平生最難吃的水煮肉是上學外出實習在天津領教的。當地人開的飯館,與同學入內,耍了一份,花椒辣子都很多,卻是稀裏糊塗煮在裏麵的,菜與肉均寡淡無味,惟有牙縫裏的花椒殼麻颼颼散發著涼風,更奇的是裏麵有青辣椒,已經煮饢了,而接著同學用勺子挖出了一堆蘿卜片,還整整齊齊疊在一起,其恐’怖的場麵至今記憶猶新。在家請客的主人一般謙辭多為“胡做”,其實未必是真的胡來,但天津人這可真是胡作非為,四川人見了大概都要氣得鼻子橫生。

幾年前鹹陽東風路上有一家川菜館,招牌菜就是水煮肉片,其味麻辣馨香,肉嫩湯濃,從早到晚門庭若市,更有騎了摩托車或自行車,用保溫飯盒“打菜”的,而操作間門口人頭攢動,宛如打劫。有個自甘肅來的客人,講了一件趣事:1993年單位往廣東販了五車枸杞子,未料行情大變,銷售不出,就地跳水賣了,為彌補損失,回空車去湖南拉五車辣子,可回來辣子也賣不出去,隻好分給職工,於是人人下班拎一袋子,家家窗外一片通紅。很多人看著這些辣子發愁,而一戶四川人卻很高興,其主婦做一手絕妙的川菜,把辣椒軋了,天天以水煮肉片下飯,並大肆宣揚湖南辣子做這菜的諸多好處,引得很多人上門求教。那院裏大概有很長一段時間都飄著香噴噴的麻辣味吧,而一定也有不少甘肅太太學會了做這可口的四川菜肴。水煮肉片以大肉來做天經地義,但竟然吃到過煮羊肉的,其味雖好,但肉筋,羊肉的腥香黏著在麻味裏,有說不出的難受。大概川菜大行天下,紅紅火火,一些回民朋友也耐不住寂寞了。

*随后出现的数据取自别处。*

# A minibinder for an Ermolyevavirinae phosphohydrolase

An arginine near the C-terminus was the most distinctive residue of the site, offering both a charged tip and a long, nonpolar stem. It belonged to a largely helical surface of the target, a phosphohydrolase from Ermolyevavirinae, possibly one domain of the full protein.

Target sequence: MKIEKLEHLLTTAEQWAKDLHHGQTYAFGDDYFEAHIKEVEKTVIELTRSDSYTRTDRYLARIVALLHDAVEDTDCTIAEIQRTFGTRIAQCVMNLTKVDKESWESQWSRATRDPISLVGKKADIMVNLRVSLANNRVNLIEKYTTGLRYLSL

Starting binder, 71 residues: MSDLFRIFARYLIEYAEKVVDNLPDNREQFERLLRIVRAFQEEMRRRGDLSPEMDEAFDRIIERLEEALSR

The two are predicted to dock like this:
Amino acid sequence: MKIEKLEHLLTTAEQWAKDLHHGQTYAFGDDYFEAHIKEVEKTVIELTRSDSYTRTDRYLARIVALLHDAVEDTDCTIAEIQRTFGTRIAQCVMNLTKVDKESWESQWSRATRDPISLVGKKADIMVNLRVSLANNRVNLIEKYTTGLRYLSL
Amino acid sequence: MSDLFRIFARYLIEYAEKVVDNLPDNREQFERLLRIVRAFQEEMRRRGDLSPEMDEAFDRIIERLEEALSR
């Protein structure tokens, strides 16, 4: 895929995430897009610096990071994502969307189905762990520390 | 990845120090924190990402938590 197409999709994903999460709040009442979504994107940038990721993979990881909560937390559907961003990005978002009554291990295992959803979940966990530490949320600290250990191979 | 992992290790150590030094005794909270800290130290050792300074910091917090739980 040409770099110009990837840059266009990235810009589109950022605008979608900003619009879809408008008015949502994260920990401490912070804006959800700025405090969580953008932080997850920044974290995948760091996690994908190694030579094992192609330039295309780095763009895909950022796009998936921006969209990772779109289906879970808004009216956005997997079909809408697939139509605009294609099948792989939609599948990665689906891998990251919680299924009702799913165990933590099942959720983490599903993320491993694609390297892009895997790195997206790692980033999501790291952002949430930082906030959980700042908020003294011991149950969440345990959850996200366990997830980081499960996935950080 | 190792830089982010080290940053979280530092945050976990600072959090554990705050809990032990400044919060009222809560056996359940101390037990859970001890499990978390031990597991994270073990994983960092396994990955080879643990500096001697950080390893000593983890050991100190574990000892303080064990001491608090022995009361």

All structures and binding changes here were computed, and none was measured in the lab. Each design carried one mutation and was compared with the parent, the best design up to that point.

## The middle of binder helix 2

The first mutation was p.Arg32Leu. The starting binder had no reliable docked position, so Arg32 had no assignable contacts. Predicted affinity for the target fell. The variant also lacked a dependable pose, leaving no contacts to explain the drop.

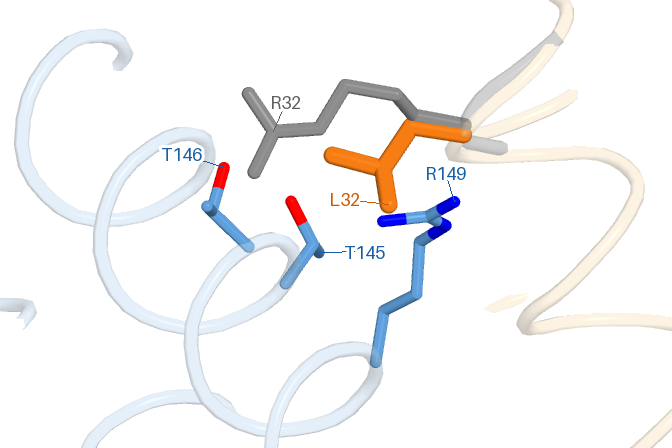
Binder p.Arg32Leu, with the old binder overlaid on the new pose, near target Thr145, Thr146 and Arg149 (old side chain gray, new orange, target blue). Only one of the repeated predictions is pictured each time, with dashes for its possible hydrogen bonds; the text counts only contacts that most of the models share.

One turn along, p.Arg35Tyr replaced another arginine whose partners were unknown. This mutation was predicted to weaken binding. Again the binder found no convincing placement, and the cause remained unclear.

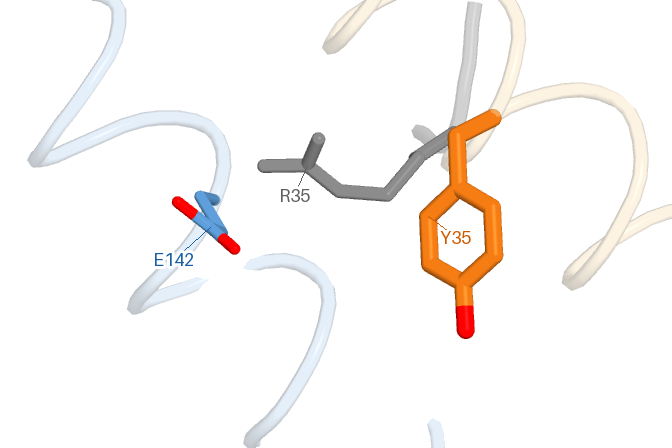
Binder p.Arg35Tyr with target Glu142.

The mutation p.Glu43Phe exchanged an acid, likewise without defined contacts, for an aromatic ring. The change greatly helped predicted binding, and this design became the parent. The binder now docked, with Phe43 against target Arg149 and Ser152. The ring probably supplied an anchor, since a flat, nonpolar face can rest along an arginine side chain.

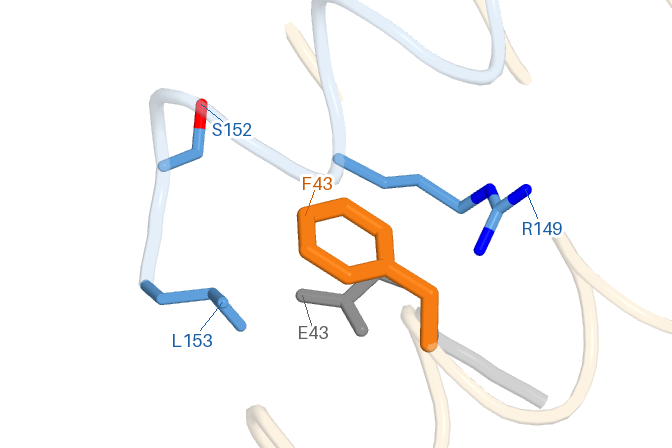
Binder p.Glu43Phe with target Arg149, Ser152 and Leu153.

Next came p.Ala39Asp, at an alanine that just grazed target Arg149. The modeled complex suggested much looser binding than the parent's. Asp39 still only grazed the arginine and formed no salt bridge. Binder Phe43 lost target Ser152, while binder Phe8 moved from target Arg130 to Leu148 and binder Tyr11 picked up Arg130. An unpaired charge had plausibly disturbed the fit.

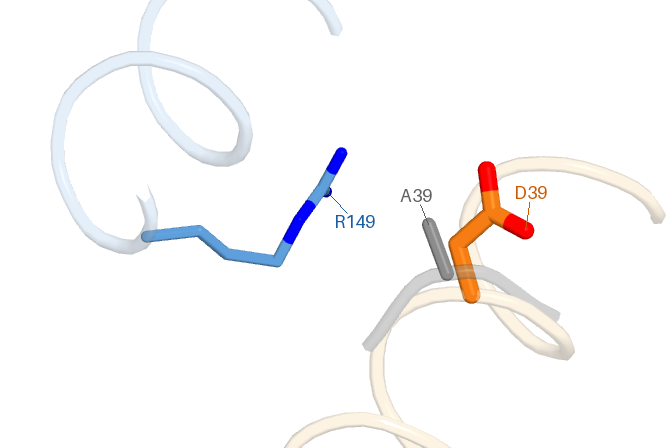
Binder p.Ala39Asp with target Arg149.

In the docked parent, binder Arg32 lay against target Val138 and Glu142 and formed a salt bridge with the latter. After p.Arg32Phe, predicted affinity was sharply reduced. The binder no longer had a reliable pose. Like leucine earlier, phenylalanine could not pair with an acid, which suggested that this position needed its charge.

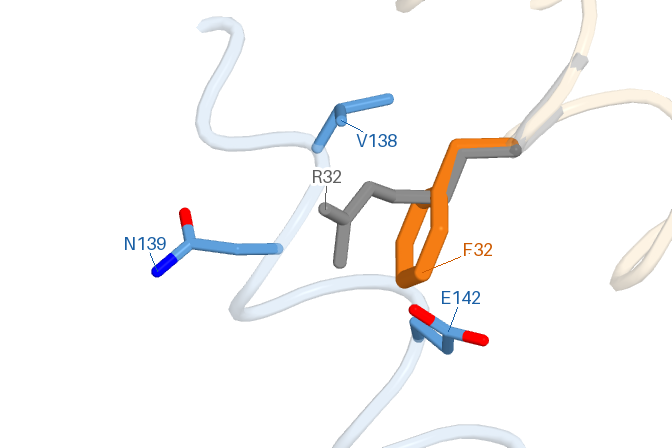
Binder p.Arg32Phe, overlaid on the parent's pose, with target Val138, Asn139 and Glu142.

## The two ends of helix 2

川菜好在哪裏,吃出說不出,再問,就兩個字:麻辣。四川人吃麻辣曠世聞名,外地人如今也毫不遜色了,可整天泡在那麻颼颼火辣辣的滋味裏,而神經不單能經得起慘烈的刺激,還樂此不疲,想來和食毒相差不多。有一句罵人的話:屁股流血,嘴上不停——這說的不知是什麼意思,水煮肉片,但吃無妨。